Inilah formasi kedua tim setelah gol pertama Gareth Bale ke gawang Liverpool di final Liga Champions 2018. pic.twitter.com/uDvtoLm7Nl
— BolaSport.com (@BolaSportcom) May 27, 2018
Andai gol tak secepat itu, Zidane pasti terus mendorong timnya dengan sistem 4-3-3.
Karena misi tercapai secara cepat, Madrid menyelesaikan laga dengan sistem 3-5-2.
Bale lebih berperan sebagai gelandang kanan dan Marcelo berperan sebagai bek sayap kiri.

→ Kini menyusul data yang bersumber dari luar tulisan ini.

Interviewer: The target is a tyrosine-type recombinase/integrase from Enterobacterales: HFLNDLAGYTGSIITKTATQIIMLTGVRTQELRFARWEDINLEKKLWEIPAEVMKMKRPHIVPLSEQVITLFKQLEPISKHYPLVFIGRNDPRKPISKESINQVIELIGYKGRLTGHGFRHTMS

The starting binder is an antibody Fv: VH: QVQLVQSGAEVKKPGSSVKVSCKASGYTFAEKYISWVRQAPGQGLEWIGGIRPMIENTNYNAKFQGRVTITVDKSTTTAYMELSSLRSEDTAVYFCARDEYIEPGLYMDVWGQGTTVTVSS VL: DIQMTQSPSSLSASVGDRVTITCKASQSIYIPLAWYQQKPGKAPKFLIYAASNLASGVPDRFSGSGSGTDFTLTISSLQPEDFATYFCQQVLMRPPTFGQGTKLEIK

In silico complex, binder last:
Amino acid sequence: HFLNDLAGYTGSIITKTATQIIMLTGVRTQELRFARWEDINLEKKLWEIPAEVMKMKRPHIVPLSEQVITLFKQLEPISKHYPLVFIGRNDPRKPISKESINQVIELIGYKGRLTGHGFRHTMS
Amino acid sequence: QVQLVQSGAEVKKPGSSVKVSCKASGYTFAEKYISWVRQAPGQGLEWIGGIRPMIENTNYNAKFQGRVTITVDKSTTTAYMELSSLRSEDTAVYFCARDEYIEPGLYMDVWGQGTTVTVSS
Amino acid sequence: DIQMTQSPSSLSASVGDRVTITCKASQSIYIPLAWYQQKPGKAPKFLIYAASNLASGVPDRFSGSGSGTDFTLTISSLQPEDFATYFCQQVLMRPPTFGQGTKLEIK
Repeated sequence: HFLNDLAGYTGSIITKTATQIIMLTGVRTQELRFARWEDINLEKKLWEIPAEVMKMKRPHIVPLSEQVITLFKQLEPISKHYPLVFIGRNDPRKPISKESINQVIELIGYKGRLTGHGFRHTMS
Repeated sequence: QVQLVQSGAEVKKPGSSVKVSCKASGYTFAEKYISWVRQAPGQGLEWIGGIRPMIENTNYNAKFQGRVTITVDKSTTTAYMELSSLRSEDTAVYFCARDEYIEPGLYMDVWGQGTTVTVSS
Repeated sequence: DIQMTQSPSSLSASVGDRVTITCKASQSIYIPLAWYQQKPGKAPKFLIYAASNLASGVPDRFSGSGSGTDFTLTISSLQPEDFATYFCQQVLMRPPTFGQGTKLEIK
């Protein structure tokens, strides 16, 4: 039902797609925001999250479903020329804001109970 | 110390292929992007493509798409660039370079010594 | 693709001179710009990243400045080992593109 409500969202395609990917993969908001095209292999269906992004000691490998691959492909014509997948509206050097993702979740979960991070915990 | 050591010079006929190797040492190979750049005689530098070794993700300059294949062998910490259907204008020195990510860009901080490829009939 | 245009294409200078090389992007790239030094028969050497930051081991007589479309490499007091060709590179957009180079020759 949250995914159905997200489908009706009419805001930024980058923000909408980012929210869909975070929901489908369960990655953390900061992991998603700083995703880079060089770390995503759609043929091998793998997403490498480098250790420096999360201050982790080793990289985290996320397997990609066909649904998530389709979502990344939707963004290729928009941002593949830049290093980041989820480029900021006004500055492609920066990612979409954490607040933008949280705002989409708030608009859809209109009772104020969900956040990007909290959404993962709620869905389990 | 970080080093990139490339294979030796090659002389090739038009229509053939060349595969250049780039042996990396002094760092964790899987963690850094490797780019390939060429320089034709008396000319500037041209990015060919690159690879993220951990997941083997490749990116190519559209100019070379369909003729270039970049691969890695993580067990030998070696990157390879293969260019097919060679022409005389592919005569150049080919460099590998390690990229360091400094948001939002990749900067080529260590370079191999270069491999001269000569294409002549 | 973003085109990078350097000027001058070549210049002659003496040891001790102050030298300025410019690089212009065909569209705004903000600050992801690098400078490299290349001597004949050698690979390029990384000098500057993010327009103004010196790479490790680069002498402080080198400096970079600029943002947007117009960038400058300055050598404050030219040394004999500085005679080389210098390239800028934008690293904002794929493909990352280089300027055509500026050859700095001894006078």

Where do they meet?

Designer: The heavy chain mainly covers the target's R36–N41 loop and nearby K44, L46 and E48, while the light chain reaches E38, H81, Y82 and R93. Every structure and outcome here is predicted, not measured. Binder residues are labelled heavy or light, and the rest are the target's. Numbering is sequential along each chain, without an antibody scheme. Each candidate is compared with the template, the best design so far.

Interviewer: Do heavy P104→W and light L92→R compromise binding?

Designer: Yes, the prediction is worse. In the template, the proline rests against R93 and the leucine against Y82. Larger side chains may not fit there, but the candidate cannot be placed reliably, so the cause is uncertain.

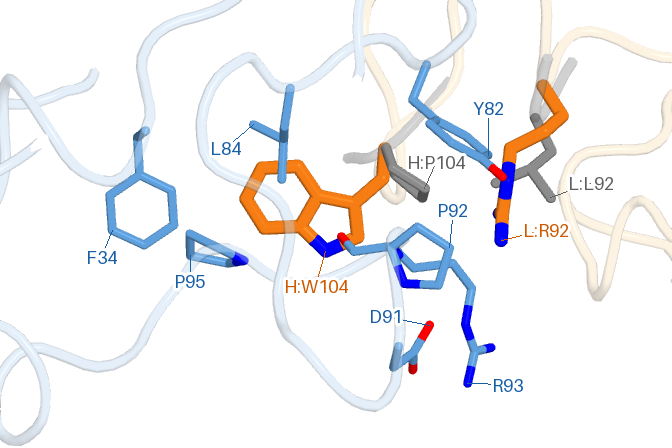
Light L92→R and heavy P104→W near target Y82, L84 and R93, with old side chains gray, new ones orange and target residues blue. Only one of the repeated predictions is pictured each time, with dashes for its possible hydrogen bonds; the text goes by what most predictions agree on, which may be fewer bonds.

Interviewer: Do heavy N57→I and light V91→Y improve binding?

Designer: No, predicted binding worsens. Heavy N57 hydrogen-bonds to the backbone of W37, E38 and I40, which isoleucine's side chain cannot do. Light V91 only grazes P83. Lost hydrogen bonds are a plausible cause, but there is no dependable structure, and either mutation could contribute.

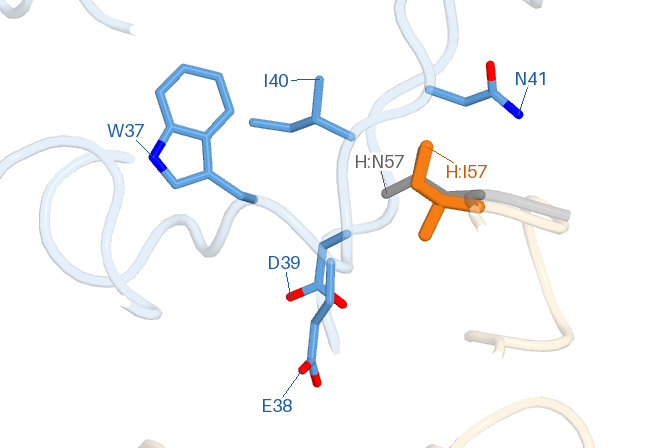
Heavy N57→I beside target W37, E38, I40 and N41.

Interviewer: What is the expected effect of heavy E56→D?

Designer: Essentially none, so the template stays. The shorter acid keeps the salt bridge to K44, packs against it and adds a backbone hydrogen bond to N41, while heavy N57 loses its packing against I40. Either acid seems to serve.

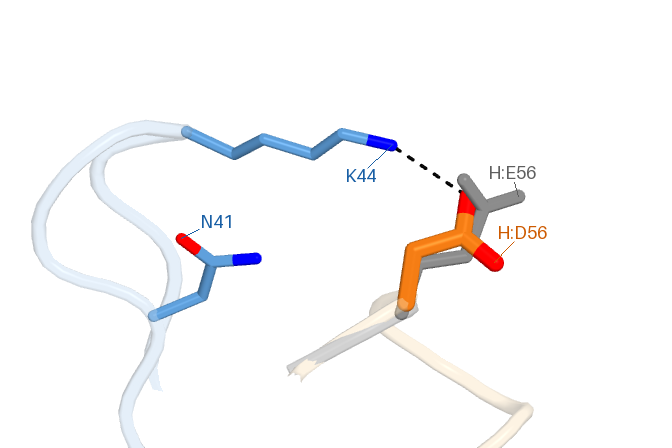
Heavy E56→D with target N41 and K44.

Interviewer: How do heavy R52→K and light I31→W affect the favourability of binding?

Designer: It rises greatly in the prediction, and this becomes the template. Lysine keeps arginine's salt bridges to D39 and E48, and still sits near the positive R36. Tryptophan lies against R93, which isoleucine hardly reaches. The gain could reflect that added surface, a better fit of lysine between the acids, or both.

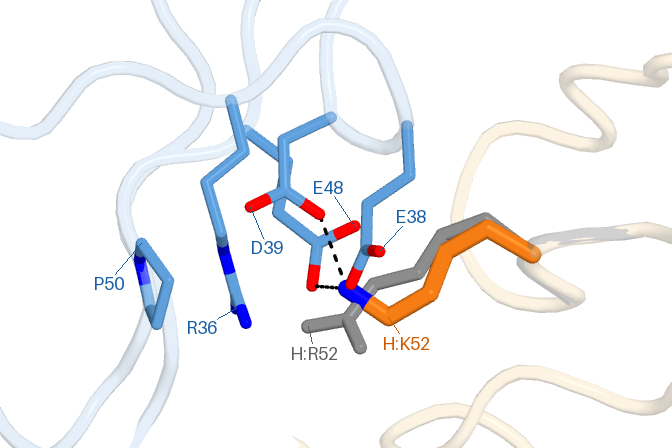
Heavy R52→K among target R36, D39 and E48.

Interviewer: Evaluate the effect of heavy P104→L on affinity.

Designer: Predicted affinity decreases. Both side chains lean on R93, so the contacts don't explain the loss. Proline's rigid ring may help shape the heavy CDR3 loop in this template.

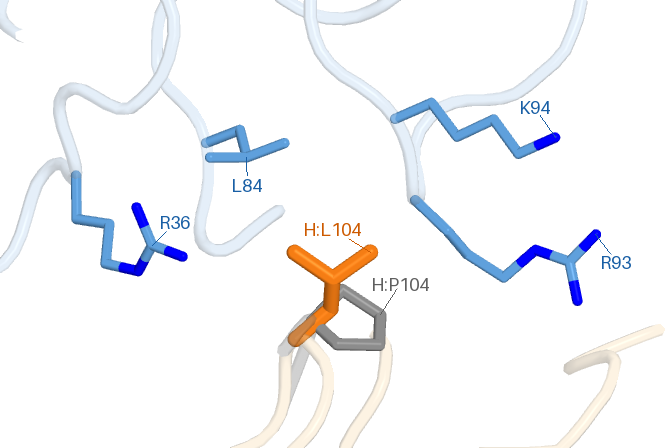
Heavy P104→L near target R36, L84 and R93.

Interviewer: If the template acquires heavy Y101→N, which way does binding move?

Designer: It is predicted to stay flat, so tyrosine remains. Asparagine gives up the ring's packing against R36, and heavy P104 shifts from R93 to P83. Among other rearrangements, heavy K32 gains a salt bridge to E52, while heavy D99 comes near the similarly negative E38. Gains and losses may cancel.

Sistem ini membuat keseimbangan. Tiga bek tengah Madrid, Ramos, Varane, dan Nacho punya tugas mengawal tiga penyerang Liverpool.

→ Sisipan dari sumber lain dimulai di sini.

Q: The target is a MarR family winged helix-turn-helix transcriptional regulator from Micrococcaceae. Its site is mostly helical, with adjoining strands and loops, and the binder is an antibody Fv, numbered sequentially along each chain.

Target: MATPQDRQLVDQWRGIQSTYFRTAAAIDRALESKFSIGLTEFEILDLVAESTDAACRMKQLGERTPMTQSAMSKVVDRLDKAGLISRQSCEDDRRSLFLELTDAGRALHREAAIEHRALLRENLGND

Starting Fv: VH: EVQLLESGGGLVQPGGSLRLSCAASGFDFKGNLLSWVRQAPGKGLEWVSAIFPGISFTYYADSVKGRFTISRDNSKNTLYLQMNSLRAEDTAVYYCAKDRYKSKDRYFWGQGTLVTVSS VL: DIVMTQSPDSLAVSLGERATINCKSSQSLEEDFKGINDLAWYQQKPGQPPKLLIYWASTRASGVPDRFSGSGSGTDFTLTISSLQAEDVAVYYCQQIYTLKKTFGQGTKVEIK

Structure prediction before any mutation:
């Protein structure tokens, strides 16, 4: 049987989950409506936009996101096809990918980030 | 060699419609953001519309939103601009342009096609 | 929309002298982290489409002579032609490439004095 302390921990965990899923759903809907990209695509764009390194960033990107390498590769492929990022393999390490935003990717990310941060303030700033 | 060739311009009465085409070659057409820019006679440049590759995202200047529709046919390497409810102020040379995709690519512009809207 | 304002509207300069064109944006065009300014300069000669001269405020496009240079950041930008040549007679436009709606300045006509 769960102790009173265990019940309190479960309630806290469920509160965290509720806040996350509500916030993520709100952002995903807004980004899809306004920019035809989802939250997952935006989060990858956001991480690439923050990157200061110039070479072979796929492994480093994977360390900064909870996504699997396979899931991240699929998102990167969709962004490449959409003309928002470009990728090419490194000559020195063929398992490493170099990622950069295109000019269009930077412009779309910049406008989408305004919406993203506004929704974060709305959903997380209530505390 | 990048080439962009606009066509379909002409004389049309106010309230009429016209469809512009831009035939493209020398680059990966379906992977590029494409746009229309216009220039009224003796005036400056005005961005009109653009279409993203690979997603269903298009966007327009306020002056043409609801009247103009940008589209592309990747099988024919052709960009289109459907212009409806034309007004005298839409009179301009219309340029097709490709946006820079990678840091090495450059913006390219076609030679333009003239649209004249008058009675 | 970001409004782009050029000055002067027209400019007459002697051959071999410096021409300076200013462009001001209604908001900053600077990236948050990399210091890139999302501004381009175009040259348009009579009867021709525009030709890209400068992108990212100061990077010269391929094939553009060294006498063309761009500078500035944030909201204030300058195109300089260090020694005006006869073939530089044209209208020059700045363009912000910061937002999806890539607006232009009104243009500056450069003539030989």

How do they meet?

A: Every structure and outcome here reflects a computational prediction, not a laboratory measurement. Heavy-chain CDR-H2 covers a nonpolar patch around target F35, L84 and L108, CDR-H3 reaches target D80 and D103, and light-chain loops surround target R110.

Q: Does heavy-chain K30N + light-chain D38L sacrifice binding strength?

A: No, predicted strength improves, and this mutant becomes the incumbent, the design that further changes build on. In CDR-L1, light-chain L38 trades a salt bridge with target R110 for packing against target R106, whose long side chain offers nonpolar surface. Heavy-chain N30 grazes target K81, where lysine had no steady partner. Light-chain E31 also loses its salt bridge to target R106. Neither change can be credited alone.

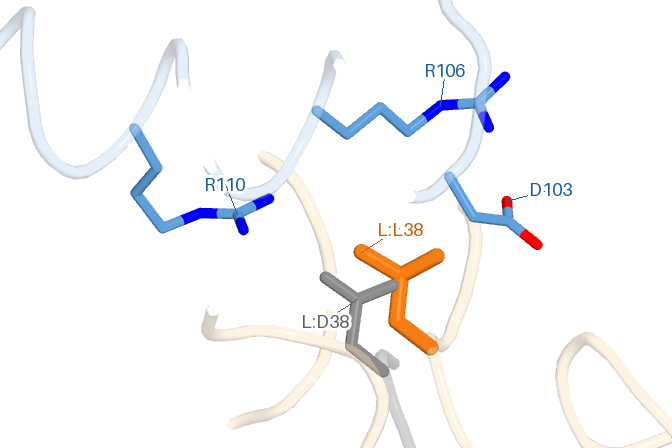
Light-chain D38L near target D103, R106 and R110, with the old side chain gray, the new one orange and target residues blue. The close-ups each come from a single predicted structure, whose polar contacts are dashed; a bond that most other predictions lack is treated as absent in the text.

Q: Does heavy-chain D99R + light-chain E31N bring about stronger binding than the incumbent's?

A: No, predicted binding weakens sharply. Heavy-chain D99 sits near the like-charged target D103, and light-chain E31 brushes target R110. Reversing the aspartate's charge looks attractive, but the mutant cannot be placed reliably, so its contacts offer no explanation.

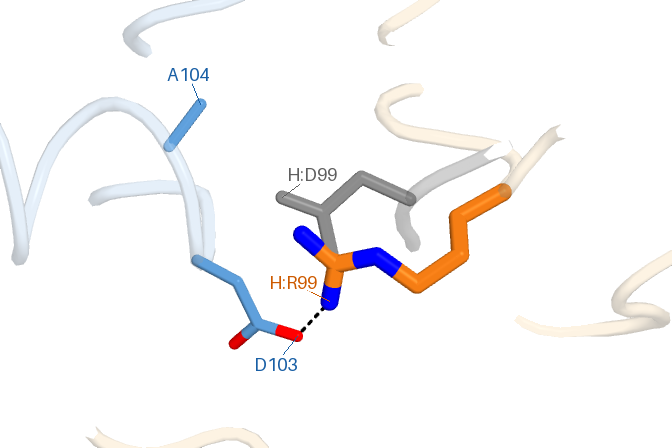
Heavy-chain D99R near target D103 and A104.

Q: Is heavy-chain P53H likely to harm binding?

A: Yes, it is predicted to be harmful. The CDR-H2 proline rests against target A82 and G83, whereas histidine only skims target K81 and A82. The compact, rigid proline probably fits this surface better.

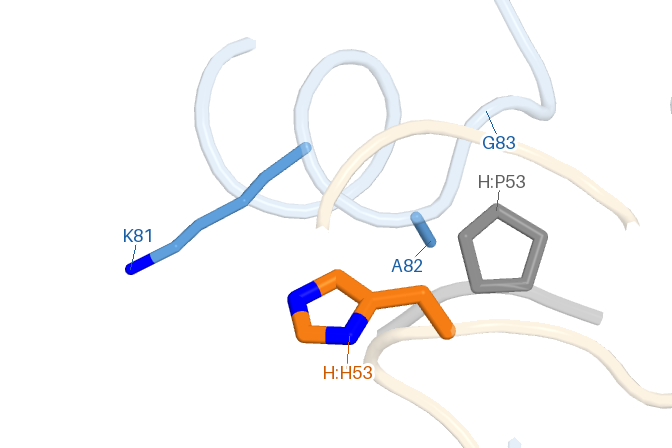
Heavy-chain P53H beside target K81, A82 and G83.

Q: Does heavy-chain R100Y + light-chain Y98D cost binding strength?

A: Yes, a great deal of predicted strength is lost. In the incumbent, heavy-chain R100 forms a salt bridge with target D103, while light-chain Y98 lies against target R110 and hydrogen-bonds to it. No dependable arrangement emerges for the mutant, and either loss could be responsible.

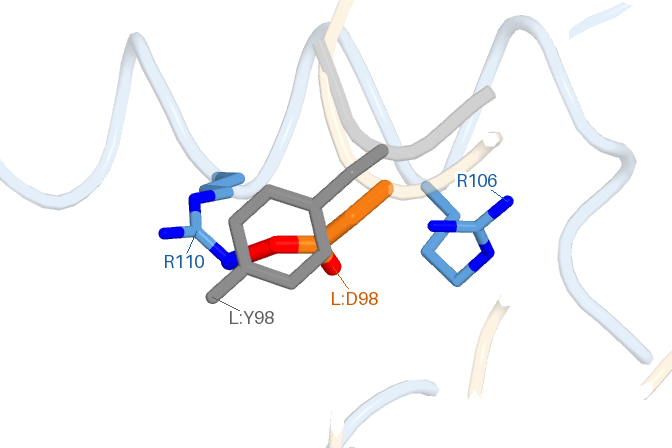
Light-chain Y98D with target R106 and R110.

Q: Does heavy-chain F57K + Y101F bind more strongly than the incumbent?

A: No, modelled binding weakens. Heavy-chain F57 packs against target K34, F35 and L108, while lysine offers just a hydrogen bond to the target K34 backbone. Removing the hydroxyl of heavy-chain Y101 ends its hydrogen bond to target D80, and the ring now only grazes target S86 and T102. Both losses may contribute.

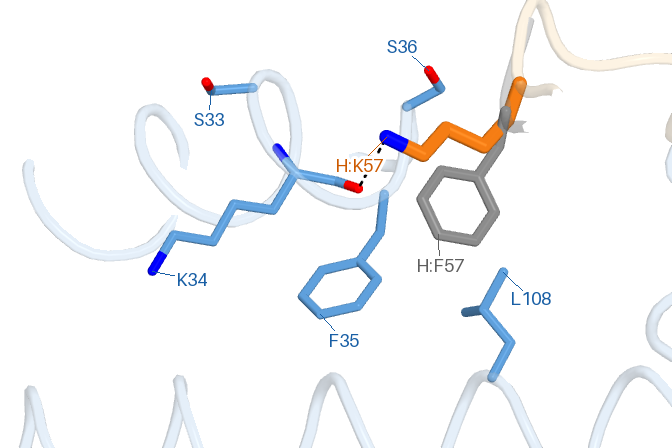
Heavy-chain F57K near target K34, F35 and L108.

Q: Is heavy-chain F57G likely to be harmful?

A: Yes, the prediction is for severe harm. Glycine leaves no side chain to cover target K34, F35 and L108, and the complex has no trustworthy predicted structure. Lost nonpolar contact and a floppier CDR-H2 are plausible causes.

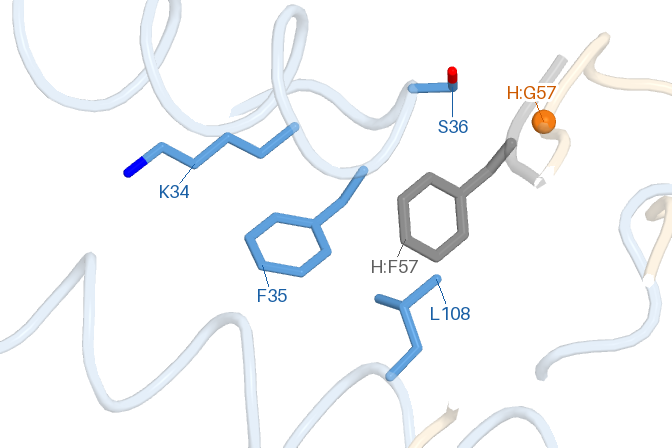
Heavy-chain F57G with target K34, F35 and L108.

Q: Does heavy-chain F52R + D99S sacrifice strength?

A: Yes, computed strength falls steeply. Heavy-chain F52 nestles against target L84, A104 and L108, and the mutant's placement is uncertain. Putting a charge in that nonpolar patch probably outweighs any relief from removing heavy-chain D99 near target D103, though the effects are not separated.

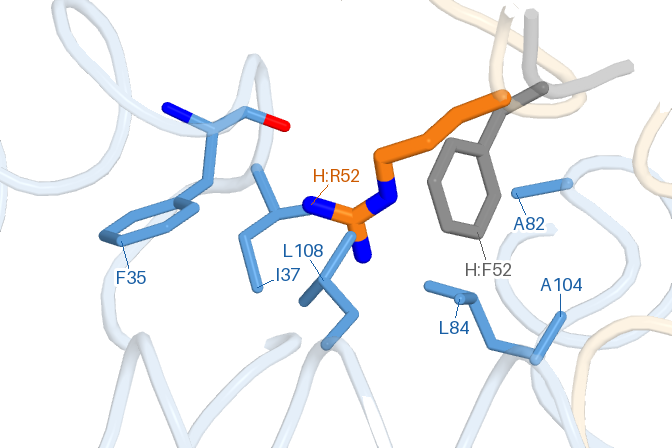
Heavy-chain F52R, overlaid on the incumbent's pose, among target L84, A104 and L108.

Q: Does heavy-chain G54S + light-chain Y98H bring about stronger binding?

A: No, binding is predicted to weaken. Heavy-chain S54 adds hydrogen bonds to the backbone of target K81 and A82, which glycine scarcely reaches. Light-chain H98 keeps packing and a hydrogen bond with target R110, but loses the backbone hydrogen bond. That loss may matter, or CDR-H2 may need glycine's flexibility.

Nacho juga diberikan tugas sesekali naik sebagai bek sayap bila keadaan memungkinkan.
Tiga gelandang sentral Madrid pun menangkal tiga gelandang Liverpool.
Marcelo dan Bale membuat Alexander-Arnold dan Robertson tak bisa jauh-jauh meninggalkan posnya. Ronaldo dan Benzema masih mengganggu Lovren dan Van Dijk.
Kendati tahu timnya kesulitan, Juergen Klopp tak mencoba merombak taktik.
Ia tetap setia dengan 4-3-3. Bahkan, pergantian pemain hanya untuk mengganti personel, bukan taktik. Emre Can masuk menggantikan Milner di menit ke-83.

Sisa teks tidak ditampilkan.